Parametric survey of longitudinal prominence oscillation simulations

TL;DR

This study conducts a parametric survey of longitudinal prominence oscillations, deriving scaling laws for oscillation periods and damping timescales, and confirms gravity as the main restoring force with radiative cooling as the dominant damping mechanism.

Contribution

It provides new scaling laws for prominence oscillation periods and damping timescales based on extensive simulations, linking physical parameters to observable oscillation characteristics.

Findings

Oscillation period scales with the square root of the dip curvature radius divided by solar gravity.

Radiative cooling dominates the damping process over heat conduction.

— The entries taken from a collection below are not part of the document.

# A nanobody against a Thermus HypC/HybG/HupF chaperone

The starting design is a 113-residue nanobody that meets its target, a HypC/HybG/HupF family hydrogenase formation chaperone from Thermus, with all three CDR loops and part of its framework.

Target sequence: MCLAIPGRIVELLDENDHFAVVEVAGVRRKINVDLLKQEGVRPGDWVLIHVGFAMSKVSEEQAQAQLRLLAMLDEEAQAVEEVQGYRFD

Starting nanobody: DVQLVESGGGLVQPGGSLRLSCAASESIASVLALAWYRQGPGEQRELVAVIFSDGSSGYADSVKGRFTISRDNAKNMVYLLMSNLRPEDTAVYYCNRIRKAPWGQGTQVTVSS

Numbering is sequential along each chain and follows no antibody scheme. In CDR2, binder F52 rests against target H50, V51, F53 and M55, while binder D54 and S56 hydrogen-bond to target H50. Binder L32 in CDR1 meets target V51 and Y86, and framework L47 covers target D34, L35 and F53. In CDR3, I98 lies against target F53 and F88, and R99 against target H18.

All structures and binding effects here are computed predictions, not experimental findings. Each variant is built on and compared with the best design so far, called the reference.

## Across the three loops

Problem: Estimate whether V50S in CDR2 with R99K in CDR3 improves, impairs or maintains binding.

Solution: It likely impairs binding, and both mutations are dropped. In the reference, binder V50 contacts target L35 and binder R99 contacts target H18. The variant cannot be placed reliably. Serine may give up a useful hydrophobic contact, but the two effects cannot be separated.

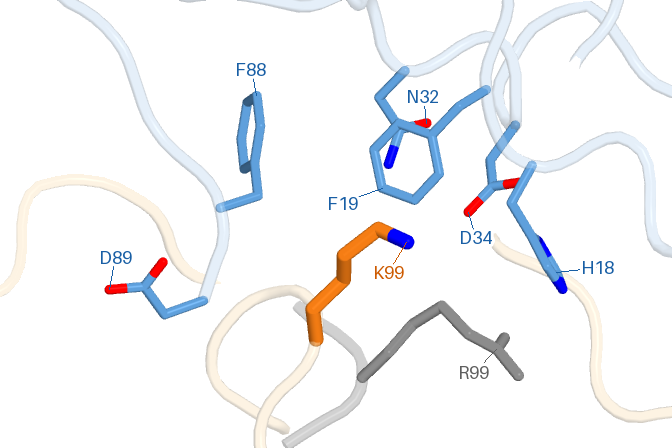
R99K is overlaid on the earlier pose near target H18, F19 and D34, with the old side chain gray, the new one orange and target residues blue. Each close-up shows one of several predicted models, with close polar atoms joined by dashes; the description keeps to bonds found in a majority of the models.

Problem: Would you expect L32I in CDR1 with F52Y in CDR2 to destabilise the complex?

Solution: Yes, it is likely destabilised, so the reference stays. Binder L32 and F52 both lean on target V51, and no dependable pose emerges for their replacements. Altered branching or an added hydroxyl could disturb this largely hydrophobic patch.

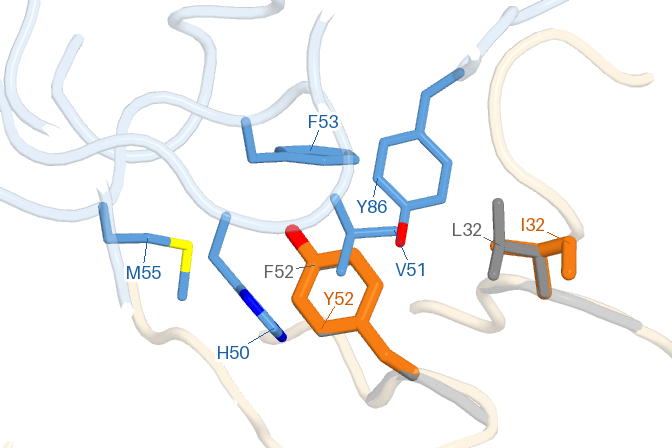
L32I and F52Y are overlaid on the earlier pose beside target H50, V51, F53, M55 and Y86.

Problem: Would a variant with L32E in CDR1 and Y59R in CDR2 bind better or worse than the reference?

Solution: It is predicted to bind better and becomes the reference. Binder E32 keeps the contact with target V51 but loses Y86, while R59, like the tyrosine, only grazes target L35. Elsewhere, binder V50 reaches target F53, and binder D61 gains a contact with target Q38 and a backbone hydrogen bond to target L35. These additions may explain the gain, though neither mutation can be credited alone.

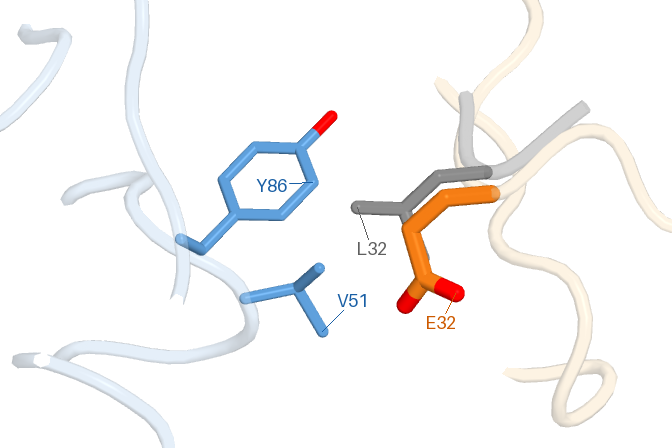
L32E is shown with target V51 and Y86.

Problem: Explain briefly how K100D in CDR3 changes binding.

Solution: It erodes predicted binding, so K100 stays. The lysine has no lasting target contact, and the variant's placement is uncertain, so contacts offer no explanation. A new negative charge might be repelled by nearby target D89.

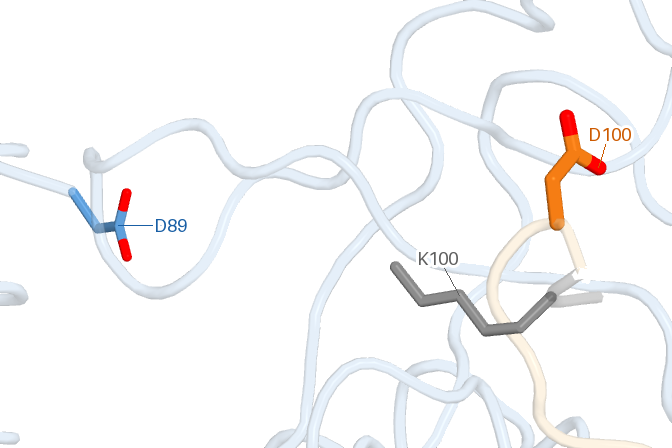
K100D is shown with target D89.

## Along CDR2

Mass drainage accelerates damping when perturbations are strong.

Abstract

It is found that both microflare-sized impulsive heating at one leg of the loop and a suddenly imposed velocity perturbation can propel the prominence to oscillate along the magnetic dip. An extensive parameter survey results in a scaling law, showing that the period of the oscillation, which weakly depends on the length and height of the prominence, and the amplitude of the perturbations, scales with $\sqrt{R/g_\odot}$, where $R$ represents the curvature radius of the dip, and $g_\odot$ is the gravitational acceleration of the Sun. This is consistent with the linear theory of a pendulum, which implies that the field-aligned component of gravity is the main restoring force for the prominence longitudinal oscillations, as confirmed by the force analysis. However, the gas pressure gradient becomes non-negligible for short prominences. The oscillation damps with time in the presence of non-adiabatic processes. Compared to heat conduction, the radiative cooling is the dominant factor leading to the damping. A scaling law for the damping timescale is derived, i.e., $\tau\sim l^{1.63} D^{0.66}w^{-1.21}v_{0}^{-0.30}$, showing strong dependence on the prominence length $l$, the geometry of the magnetic dip (characterized by the depth $D$ and the width $w$), and the velocity perturbation amplitude $v_0$. The larger the amplitude, the faster the oscillation damps. It is also found that mass drainage significantly reduces the damping timescale when the perturbation is too strong.